The question whether different intelligence tests veer different results is definitely a valuable interrogation. As shown through the five German standardized tests, the intelligence tests all focus on something different. The RIAS has two verbal and two non verbal components, the SON-R 6-40 is a completely non verbal test, and the CFT 20-R is also non verbal focusing on fluid intelligence. Moreover, the WISC-IV test focuses on verbal comprehension, perceptual reasoning, working memory, and processing speed and the IDS tests six different developmental domains, cognition, psychomotor skills, social-emotional competence, language, mathematics, and achievement motivation. Therefore, questioning if taking different tests would result in different intelligence scores is valuable.
The study used 206 participants, consisting of 51% girls, 49% boys, which is definitely a fair division because discrepancy between gender difference is averaged out. Furthermore, the participants were all aged 6-11 years in primary schools in German speaking parts of Switzerland. However, the geography of where this study was conducted causes a language issue when taking the tests. Since the question in hand is whether different intelligence tests could result in different intelligence scores, the fact that the different tests differ in how they are administered means that some responses could be verbal or nonverbal. The study shows that it is an issue for the test takers with a different country of origin or different mother tongue taking tests in German. Due to the slight language barrier for some of the participants, the experimental steps were not exactly neutral. On the other hand, the fact that five different tests were selected, among those texts having different skills and components being tested in different ways, was a great way of collecting data because it provided a mean of general intelligence rather than concentrated in one specified area.
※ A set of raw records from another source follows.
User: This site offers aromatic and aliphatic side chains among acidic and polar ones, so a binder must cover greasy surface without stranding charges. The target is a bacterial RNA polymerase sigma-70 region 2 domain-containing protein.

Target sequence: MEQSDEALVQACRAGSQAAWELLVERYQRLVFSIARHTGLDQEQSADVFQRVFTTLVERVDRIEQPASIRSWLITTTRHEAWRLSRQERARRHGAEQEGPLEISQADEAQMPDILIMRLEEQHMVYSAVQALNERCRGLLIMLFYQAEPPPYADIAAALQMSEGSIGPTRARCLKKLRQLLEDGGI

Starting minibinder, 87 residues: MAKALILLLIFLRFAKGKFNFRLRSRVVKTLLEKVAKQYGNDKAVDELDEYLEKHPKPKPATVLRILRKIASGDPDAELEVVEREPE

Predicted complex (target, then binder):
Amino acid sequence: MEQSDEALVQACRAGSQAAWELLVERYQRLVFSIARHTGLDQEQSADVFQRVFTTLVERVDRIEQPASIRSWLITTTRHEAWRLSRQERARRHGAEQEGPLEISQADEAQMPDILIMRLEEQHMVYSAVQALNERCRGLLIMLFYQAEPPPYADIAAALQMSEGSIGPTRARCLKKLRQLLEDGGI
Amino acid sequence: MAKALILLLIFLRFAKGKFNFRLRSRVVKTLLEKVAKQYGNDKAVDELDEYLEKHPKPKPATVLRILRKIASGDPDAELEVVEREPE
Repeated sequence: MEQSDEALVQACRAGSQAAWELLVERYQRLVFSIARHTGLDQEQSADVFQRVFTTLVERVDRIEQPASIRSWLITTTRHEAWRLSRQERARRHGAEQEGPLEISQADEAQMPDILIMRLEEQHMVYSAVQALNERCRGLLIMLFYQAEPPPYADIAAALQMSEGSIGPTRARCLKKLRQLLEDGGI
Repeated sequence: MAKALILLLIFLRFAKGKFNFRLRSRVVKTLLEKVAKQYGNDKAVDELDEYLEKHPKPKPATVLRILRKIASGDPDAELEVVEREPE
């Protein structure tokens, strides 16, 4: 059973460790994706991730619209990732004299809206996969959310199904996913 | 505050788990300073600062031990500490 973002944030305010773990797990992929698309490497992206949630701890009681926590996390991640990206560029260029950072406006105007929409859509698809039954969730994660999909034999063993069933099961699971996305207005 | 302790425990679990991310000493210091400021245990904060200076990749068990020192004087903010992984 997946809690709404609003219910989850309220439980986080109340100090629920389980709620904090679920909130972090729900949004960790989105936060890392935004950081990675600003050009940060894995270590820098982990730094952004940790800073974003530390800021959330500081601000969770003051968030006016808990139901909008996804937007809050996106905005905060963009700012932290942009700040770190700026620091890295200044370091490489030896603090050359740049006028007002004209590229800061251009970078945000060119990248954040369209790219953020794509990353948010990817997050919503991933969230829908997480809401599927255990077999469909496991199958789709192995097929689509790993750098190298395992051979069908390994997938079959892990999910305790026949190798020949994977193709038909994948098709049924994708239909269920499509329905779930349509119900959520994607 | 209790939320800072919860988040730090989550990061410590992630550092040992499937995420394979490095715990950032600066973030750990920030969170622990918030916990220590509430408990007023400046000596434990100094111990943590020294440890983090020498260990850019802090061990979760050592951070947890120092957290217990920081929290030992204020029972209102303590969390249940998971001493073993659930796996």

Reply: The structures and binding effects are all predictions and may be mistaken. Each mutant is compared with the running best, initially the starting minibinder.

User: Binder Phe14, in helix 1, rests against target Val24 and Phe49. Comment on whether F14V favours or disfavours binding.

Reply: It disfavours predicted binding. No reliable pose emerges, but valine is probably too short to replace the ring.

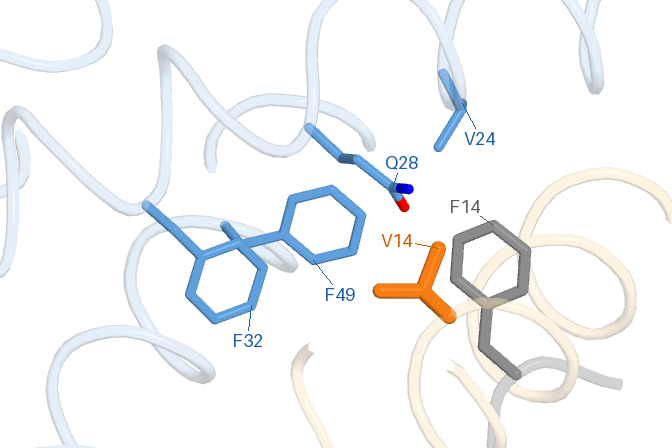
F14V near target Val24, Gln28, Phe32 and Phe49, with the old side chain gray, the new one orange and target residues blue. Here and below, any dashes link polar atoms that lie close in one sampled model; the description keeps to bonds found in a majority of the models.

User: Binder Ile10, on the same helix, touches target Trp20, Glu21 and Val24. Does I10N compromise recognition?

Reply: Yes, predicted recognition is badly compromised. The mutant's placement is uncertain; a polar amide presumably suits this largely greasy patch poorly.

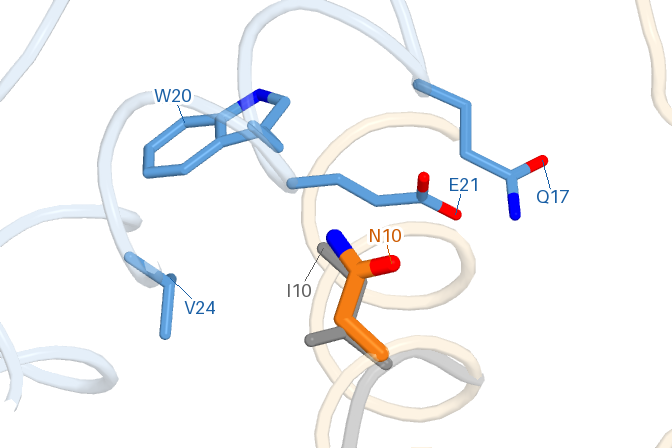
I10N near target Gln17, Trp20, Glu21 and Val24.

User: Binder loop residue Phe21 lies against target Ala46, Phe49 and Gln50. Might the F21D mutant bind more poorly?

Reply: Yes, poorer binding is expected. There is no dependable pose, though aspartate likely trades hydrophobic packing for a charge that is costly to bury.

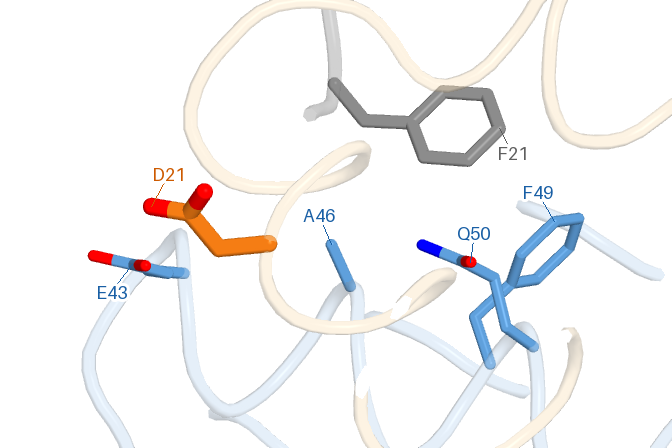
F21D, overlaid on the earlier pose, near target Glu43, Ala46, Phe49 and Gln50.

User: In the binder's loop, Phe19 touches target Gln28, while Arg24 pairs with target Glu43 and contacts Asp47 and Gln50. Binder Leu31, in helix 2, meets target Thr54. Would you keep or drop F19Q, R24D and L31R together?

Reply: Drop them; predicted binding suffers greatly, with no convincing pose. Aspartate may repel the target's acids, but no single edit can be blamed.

The study asked whether difference intelligence tests yield different intelligence scores. The results proved that, although results were consistent, some mean test scores were slightly higher for the IDS and that scores were slightly lower for the RIAS and SON-R 6-40. The IDS, WISC-IV, and CFT 20-R had no significant differences in scores. When analyzing the actual administration of the tests, the test procedures accounted for 4% of the reason for variance of intelligence scores. Most of the variance was actually due to unspecific errors (30-42%). These errors are meaningless and are often things that the children knew but mistook. In conclusion, different intelligence tests still rule out the same outcome for intelligence scores. The more tests taken however, in this case five, simply averages out the the unspecific errors and the mean of the scores is what represents the ultimate intelligence score. The study explains that no single IQ test should be used to test a child’s intelligence. At least two tests should be taken and results compared. Using one test may not provide enough detail as shown that different tests can examine multiple factors or focus on few, for this example specifically, if all intelligence tests were strictly verbal, some students would have more difficulty because of language rather than because of their ability.